In Maine v. Grand Trunk Railway Co., 142 U.S. 217, 12 S.Ct. 163, 35 L.Ed. 994 (1891), the United States Supreme Court upheld a prior version of the present Maine excise tax. In Western Live Stock v. Bureau, 303 U.S. 250, 256, 58 S.Ct. 546, 82 L.Ed. 823 (1938), Grand Trunk was cited with apparent approval as upholding a fairly apportioned tax on the value of the local privilege or franchise as measured by gross receipts from interstate commerce. We believe that Grand Trunk remains viable authority justifying us in upholding the same mileage apportionment formula in its application to the circumstances presently before us. As we observed in our original opinion, the 1927 addition of net railway operating income as a factor in rate computation results in an even more accurate reflection of the value of the railroad franchise.

The entry is:

(A) The stay of proceedings in the Superior Court ordered by this Court on December 7, 1977 pending this Court’s consideration of the motion for reconsideration is lifted;
(B) This Court’s prior entry of adjudication is reaffirmed and supplemented to read as follows:
(1) It is adjudicated: (a) correctly interpreted, 36 M.R.S.A. § 2624 requires, for purposes of the computation of the Maine excise tax on railroads, that incentive per diem charges be included in net railway operating income; (b) .thus interpreted, 36 M.R.S.A. § 2624, taken facially as well as in its application to the circumstances of the present case, violates neither the Supremacy Clause of Article VI nor the Commerce Clause (Section 8 of Article I) of the Constitution of the United States;
(C) The case is remanded to the Superior Court with directions that said Court order (a) as to plaintiff’s complaint, that judgment be entered in favor of the defendants; and (b) as to the counterclaim of defendant State Tax Assessor, that judgment be entered for defendant State Tax Assessor in the amounts sought by the counterclaim.
POMEROY, J., did not participate. *12DELAHANTY, J., did not participate in the consideration of the motion for reconsideration.

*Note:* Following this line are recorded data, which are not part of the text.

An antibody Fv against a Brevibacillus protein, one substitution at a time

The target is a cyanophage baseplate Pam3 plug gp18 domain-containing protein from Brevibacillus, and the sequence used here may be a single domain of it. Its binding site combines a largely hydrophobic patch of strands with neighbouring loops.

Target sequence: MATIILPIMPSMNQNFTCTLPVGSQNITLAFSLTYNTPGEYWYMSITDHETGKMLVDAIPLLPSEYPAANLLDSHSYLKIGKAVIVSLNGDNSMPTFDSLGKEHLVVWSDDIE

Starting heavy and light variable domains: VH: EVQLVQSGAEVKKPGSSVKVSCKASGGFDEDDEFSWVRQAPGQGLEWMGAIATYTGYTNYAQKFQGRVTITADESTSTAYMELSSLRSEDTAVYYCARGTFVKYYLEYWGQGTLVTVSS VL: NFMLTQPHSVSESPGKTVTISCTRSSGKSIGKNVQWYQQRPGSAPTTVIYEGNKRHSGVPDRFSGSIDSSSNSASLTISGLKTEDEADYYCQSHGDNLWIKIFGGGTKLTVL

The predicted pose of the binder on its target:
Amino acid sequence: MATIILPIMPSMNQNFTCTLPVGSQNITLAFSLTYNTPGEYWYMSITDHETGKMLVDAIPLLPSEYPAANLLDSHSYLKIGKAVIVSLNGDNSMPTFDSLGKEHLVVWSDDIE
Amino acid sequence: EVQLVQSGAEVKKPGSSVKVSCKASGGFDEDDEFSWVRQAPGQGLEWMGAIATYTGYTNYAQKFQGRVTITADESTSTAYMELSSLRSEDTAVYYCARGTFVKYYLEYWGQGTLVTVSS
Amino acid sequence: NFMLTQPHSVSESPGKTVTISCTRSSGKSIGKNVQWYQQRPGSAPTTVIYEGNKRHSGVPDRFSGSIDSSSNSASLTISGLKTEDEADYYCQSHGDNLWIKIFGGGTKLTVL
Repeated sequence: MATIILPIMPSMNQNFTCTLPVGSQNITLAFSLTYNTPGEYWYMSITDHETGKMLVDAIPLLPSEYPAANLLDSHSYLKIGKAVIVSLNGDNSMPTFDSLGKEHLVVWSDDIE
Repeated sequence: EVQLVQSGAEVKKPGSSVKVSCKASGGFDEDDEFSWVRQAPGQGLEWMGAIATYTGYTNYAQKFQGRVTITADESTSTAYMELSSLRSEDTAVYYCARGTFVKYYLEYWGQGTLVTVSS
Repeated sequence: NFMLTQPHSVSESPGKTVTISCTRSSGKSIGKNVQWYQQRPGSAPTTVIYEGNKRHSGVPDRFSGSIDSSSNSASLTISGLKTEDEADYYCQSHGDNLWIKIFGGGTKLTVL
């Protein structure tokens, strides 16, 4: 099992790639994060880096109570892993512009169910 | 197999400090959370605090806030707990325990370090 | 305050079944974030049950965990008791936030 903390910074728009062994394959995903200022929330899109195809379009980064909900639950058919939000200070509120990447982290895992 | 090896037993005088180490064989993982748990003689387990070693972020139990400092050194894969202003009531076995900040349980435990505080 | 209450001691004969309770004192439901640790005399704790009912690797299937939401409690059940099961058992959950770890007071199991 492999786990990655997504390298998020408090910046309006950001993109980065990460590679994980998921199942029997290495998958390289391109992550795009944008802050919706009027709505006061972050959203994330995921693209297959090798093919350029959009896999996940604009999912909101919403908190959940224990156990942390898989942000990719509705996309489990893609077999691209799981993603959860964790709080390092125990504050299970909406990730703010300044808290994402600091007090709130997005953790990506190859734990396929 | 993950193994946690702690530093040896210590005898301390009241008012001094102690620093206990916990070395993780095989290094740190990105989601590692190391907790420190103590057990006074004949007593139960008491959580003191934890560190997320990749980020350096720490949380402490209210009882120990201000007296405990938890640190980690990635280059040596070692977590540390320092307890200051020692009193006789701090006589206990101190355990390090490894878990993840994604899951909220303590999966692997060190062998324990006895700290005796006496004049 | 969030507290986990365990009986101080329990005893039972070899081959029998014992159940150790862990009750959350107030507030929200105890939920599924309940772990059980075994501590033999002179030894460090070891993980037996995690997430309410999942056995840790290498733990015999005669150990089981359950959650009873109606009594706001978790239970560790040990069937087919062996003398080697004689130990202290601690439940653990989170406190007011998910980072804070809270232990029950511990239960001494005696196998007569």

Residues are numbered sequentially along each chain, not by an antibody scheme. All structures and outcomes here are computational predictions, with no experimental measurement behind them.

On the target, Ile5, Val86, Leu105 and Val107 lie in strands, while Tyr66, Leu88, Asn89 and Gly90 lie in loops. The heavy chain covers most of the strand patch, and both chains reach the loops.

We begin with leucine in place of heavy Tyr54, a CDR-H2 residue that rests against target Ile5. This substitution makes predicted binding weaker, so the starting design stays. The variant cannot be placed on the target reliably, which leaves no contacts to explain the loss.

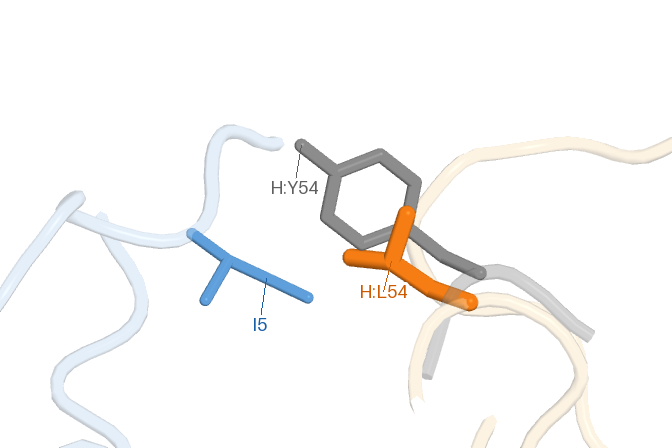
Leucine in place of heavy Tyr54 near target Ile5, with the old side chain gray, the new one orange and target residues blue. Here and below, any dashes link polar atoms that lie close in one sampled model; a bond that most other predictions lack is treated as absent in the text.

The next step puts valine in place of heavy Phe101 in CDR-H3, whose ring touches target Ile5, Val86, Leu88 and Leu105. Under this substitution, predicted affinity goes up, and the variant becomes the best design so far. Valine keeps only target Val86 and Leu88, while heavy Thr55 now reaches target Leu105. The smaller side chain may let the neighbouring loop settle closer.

DUFRESNE, A. R. J., who sat at oral argument as Chief Justice and joined in the original opinion as Active Retired Justice, has joined in this opinion as Active Retired Justice.

ARCHIBALD, GODFREY, JJ., and DU-FRESNE, A. R. J., concurring.

. Our original opinion ruled that the Maine Excise Tax even as applied to Maine Central in 1974 would not frustrate the incentive of Maine Central to participate extensively in the federal program and that any disincentives created by the tax would be overcome by the expenditure of the incentive funds by Rail Box in furtherance of the federal purpose of increasing the national supply of railroad boxcars.

. Wallace was cited in the Norfolk & Western case on which Maine Central relies. Wallace involved a tax on a foreign corporation, whereas the instant tax is on a domestic corporation. In Wallace, the special excise tax was invalidated because most of the major terminals (and thus most of the railroad’s value) were located in other states even though a large amount of the railroad’s trackage was in the taxing state. Here, in addition to the value of the benefits and protections accorded by Maine as the state of incorporation, no evidence in the record suggests other than that the major part of the value of the entire railroad franchise is located in the State of Maine.